Dr. John Cunningham Lilly, M.D. (06-01-1915 until 30-09-2001) is a physician, cyberneticist, mathematician and psychoanalyst specializing in biophysics, neurophysiology, electronics, computer theory, and neuro-anatomy, pioneering dolphin researcher (inventor of the Isolation Tank Method and collaborated with Margaret Howe on humane dolphin interspecies communication experiments in 1964) and has made allusions to contact during the early seventies from interstellar entities he terms the Cosmic Coincidence Control Center.

He also authored a dozen books like:

  • Simulations Of God
  • John Lilly, So Far
  • The mind of the dolphin; a nonhuman intelligence (1967)
  • The Center of the Cyclone : An Autobiography of Inner Space (1973)
  • Programming and Metaprogramming the Human Biocomputer : Theory and Experiments. (1974)
  • The dyadic cyclone : the autobiography of a couple (1976)
  • The Deep Self: Profound Relaxation and the Tank Isolation Technique (1977)
  • Communication Between Man and Dolphin : The Possibilities of Talking With Other Species (1978)
  • The Scientist : A novel Autobiography (1978)
  • Pathways Through to Space: A Personal Record of Transformation in Consciousness
  • The Scientist : A Metaphysical Autobiography (1988)
  • And: Psychedelic Fractal Art Signed by JCL in a Limited Edition of 250.

    Perhaps it's good to note that he loves making funny and weird web pages too. If it's still online, check out http://www.JohnCLilly.com.

    Devoted to a philosophical quest for the nature of reality, John pursued a brilliant academic career among the scientific leaders of the day, mastering one science after another and eventually achieving a perspective that transcends the centuries-old conflict between rationality and mysticism. He has lived in the company of associates and intimates including Nobel physicists Richard Feynman and Robert Milliken, philosophers Buckminster Fuller, Aldous Huxley, and Alan Watts, psychotherapy pioneers R.D. Laing and Fritz Perls, spiritual teachers Oscar Ichazo and Baba Ram Dass, and a host of luminaries, inventors, writers, and Hollywood celebrities.

    In my humble opinion will John C. Lilly be a very important name in our history. His works are not really integrated and widely published yet, but they offer some deep and awesome insights. He is what Win Wenger is to Accelerated Learning and Adult Education.
    Today, John Lilly stands as the twentieth century's foremost scientific pioneer of the inner and outer limits of human experience. He is a relentless adventurer whose Search for Reality has led him repeatedly to risk life and limb, but whose quests have resulted in astonishing insights into what it means to be a human being in an ever more mysterious universe.

    By using cognitive psychology's computational model of the mind, defined consciousness as the human iocomputer's self-metaprogrammer. The biocomputer's programming, according to Lilly, is that set of internally consistent instructions which prepare, send, store, process, and select signal information in and out of the biocomputational activity of the brain, most of which can be adjusted through a self-metaprogramming process initiated by the self-metaprogrammer.

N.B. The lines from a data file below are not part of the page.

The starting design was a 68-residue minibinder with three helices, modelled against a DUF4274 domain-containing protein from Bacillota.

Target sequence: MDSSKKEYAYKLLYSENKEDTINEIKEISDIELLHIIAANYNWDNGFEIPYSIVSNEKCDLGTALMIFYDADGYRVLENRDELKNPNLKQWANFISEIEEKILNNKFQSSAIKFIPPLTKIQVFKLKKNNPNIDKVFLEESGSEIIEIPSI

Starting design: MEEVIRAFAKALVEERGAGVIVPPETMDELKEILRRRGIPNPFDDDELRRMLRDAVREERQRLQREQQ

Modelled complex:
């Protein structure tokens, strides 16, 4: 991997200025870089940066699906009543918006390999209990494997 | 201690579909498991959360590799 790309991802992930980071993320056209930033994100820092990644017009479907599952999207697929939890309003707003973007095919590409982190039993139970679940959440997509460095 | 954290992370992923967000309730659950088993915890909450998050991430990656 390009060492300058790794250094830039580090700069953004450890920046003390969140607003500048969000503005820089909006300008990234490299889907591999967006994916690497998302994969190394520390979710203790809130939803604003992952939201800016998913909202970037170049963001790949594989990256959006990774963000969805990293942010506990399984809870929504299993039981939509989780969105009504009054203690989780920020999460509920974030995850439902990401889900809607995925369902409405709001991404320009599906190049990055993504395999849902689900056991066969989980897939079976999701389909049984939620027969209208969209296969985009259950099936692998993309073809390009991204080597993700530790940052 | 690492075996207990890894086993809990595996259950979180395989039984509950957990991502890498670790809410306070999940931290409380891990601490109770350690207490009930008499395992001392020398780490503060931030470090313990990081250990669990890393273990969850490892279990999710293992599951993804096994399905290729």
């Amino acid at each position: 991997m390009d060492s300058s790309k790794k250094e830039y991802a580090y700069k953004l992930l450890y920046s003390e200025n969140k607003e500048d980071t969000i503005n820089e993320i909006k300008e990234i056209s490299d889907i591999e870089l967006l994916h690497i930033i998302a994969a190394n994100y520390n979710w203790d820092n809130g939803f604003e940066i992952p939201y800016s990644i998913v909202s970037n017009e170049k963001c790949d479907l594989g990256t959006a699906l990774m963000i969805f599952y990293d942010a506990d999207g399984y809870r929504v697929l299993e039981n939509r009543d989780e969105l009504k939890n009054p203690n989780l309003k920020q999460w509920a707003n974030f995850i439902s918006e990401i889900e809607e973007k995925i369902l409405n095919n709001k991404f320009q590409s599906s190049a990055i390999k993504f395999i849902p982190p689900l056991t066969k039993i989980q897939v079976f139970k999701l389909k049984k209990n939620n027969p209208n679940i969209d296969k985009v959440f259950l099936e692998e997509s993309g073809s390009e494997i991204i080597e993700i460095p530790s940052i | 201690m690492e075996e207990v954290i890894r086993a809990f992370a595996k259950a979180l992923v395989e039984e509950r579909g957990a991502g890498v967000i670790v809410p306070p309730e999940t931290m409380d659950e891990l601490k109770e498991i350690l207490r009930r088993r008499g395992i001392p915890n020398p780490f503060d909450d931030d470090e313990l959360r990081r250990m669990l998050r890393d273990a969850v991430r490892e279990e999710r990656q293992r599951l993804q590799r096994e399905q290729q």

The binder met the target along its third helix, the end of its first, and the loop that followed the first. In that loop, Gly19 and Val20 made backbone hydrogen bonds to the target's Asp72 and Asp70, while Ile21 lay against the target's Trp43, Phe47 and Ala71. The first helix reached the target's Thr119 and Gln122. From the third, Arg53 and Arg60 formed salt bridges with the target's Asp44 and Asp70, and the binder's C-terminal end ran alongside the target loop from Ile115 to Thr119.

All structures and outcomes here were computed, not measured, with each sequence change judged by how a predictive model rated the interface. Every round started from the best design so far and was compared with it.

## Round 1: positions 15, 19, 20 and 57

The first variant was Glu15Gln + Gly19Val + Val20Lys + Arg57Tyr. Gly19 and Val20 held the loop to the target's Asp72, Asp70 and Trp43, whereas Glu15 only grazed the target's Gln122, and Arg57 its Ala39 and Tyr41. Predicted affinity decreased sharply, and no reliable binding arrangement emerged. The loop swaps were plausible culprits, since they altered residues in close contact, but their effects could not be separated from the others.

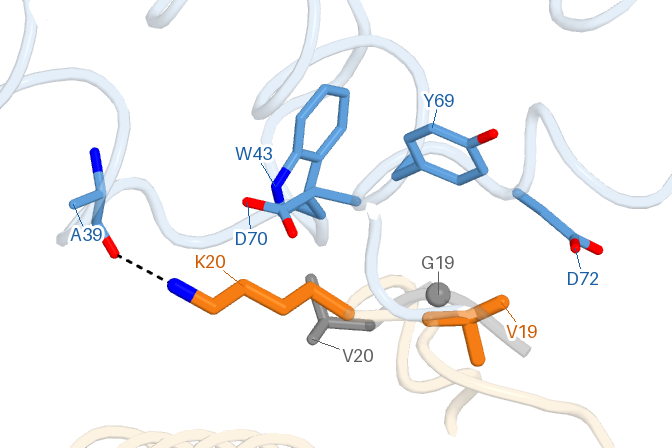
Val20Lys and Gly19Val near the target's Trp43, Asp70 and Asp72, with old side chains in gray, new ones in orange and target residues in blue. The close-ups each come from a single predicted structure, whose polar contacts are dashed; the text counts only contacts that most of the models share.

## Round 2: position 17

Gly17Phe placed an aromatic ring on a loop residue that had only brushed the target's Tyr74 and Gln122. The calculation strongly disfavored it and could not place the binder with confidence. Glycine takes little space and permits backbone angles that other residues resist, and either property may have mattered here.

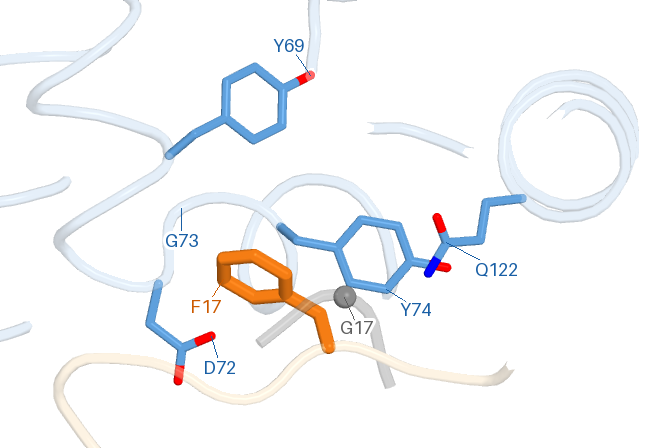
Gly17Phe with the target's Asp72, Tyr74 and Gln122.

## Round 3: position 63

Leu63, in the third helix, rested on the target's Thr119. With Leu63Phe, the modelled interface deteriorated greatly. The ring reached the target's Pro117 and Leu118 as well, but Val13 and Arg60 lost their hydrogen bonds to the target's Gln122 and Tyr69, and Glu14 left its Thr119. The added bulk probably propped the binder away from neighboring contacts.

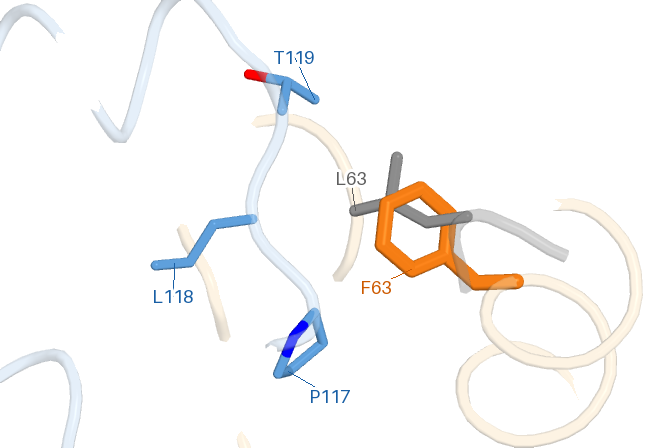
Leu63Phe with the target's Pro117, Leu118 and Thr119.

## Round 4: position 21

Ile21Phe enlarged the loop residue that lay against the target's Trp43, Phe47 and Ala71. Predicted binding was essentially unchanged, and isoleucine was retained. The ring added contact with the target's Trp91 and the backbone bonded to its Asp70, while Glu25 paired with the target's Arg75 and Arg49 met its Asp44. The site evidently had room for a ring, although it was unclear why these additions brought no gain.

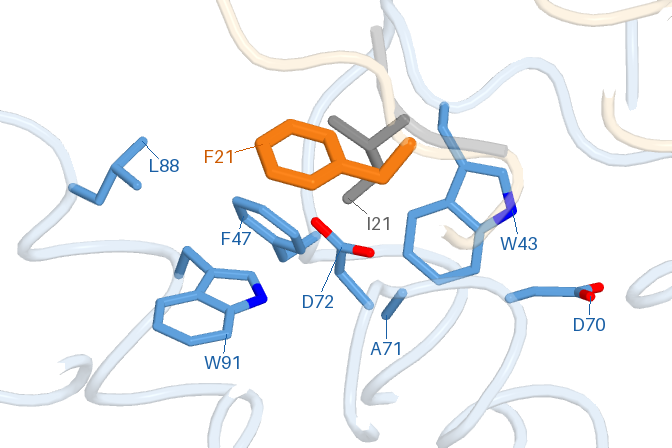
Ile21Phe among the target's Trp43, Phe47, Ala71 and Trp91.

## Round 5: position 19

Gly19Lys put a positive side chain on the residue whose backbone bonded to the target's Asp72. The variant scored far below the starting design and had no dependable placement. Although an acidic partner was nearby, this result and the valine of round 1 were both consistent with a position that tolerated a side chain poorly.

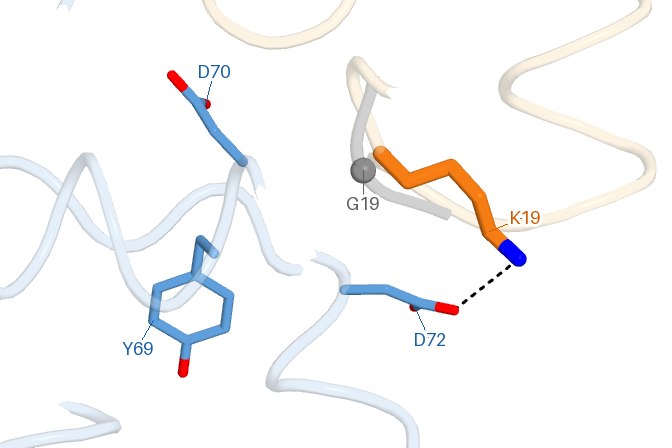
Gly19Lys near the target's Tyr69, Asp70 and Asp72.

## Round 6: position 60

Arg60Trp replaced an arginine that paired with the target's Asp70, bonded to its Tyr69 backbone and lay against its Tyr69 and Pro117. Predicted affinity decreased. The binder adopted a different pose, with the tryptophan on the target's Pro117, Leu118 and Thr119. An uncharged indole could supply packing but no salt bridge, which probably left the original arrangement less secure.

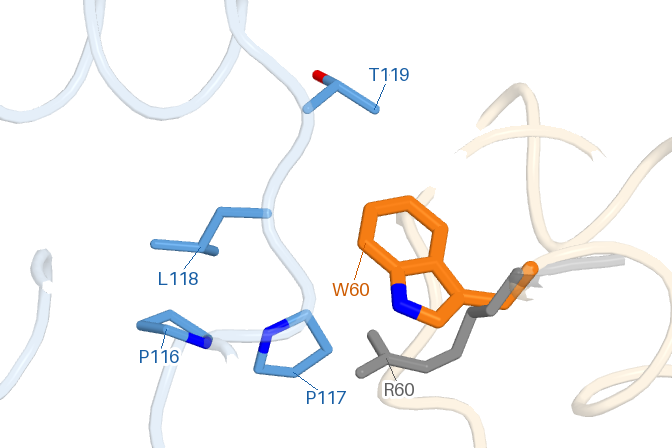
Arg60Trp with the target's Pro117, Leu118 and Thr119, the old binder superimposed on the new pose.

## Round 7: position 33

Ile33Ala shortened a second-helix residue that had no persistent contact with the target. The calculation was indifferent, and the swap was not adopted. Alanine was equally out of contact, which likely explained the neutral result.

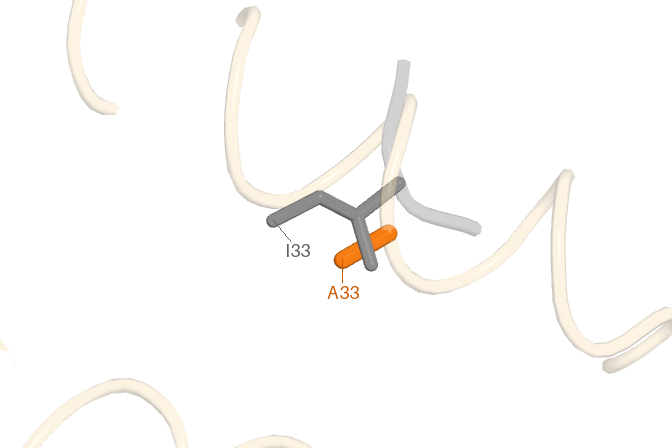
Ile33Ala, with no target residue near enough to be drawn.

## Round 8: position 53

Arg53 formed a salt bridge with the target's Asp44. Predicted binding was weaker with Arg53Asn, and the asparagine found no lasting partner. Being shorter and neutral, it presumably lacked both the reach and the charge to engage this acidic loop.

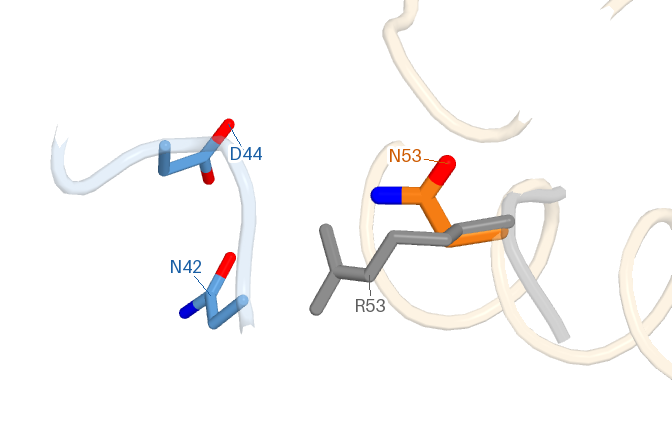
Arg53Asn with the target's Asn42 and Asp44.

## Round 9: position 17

    A real must-know-about !   Try some of his quotes for starters (taken from www.QuoteBase.org):

    In the province of the mind, what one believes to be true either is true or becomes true.
    Or in its more compleet form: In the province of connected minds, what the network believes to be true, either is true or becomes true within certain limits to be found experientially and experimentally. These limits are further beliefs to be transcended. In the network's mind there are no limits.

    All laws are simulations of reality.

    Our only security is our ability to change.